Архивист передает мне кейс. Открыв его, я вижу стерильные пробирки и упакованные в пластик шприцы. — Начинай, — говорит он мне. — Уговор есть уговор. Когда ты закончишь, таблетки будут у тебя. Больше тебе ничего не нужно знать.
Он прав. Я даже не стараюсь понять сложную систему сделок и комиссий. И уж конечно я не хочу знать, какую цену заплатили эти люди, чтобы оказаться здесь. Одобрена ли эта сделка другими архивистами, или этот человек ведет торговлю за их спинами?
Во что я ввязался? Ведь я даже не подозревал, что черный рынок крови будет платой за синие таблетки.

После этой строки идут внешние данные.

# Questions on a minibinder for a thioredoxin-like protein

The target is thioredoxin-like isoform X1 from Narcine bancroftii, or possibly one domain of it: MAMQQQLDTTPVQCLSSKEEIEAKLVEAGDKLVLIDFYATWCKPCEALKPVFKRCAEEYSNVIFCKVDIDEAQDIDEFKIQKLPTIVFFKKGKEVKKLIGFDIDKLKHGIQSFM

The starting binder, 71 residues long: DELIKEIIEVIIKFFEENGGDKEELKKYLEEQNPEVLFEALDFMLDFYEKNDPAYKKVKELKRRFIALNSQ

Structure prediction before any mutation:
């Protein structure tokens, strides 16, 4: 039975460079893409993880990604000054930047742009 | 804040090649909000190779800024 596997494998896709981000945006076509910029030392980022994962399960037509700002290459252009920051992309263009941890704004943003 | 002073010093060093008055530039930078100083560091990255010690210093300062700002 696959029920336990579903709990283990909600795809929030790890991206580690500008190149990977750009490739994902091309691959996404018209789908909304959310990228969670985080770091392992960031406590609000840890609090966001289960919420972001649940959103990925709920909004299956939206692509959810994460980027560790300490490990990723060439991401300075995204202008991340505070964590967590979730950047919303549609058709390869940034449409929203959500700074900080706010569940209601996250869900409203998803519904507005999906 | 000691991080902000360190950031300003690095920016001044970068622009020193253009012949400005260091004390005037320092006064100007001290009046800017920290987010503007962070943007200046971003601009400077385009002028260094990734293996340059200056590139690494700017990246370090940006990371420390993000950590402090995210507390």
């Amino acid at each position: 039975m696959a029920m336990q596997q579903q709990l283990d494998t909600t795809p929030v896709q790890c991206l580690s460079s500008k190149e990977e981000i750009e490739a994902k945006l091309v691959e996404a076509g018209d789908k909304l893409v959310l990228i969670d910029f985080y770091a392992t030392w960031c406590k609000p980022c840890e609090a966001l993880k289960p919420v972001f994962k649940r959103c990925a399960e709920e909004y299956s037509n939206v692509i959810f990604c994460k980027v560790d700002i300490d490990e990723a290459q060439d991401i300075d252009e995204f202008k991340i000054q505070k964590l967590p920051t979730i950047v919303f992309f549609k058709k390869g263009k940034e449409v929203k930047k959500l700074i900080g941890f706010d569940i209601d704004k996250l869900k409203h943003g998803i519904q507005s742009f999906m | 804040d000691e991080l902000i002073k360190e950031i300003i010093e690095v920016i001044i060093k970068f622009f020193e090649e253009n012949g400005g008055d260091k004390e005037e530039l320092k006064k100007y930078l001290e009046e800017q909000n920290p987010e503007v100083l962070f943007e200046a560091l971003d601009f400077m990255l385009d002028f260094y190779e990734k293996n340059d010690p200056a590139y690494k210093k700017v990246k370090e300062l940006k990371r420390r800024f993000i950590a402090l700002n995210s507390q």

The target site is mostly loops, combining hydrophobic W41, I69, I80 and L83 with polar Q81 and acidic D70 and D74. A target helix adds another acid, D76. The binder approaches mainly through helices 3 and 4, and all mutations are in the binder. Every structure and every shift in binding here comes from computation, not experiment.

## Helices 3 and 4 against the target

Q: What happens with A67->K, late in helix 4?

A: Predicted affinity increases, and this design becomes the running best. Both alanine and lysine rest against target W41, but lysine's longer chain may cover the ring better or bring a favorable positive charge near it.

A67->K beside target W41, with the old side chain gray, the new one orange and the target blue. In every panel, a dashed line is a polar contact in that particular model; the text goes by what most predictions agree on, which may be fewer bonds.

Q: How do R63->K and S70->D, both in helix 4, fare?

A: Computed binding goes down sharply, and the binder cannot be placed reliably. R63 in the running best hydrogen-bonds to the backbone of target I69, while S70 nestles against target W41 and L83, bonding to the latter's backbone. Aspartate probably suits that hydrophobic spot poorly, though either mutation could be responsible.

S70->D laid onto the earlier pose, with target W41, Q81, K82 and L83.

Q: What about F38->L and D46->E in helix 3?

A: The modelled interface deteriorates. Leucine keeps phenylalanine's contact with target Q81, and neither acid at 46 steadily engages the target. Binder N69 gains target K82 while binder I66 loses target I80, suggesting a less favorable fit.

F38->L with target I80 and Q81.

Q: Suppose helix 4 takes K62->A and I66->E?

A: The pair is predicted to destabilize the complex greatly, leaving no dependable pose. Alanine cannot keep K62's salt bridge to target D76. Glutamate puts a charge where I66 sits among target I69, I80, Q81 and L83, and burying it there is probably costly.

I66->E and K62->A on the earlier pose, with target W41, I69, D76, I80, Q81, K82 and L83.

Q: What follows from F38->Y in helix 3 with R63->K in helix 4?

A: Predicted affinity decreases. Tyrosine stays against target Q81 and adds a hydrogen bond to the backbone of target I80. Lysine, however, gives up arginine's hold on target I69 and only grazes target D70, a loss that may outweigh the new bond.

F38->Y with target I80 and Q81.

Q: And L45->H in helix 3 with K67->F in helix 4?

— Вы рискуете быть пойманными, — говорю я.
— Нет. Все будет нормально.
— Пожалуйста, — просит женщина. — Мне нужно возвращаться домой.
Я надеваю перчатки и готовлю шприц. Все это время она стоит с закрытыми глазами. Я ввожу иглу в вену у сгиба локтя. Женщина испуганно вскрикивает. — Я почти закончил, — успокаиваю ее. — Потерпите. — Я вытягиваю шприц и разглядываю. Ее кровь темная.
— Спасибо, — говорит женщина. Архивист протягивает ей кусочек ваты, которой она зажимает внутреннюю сторону руки.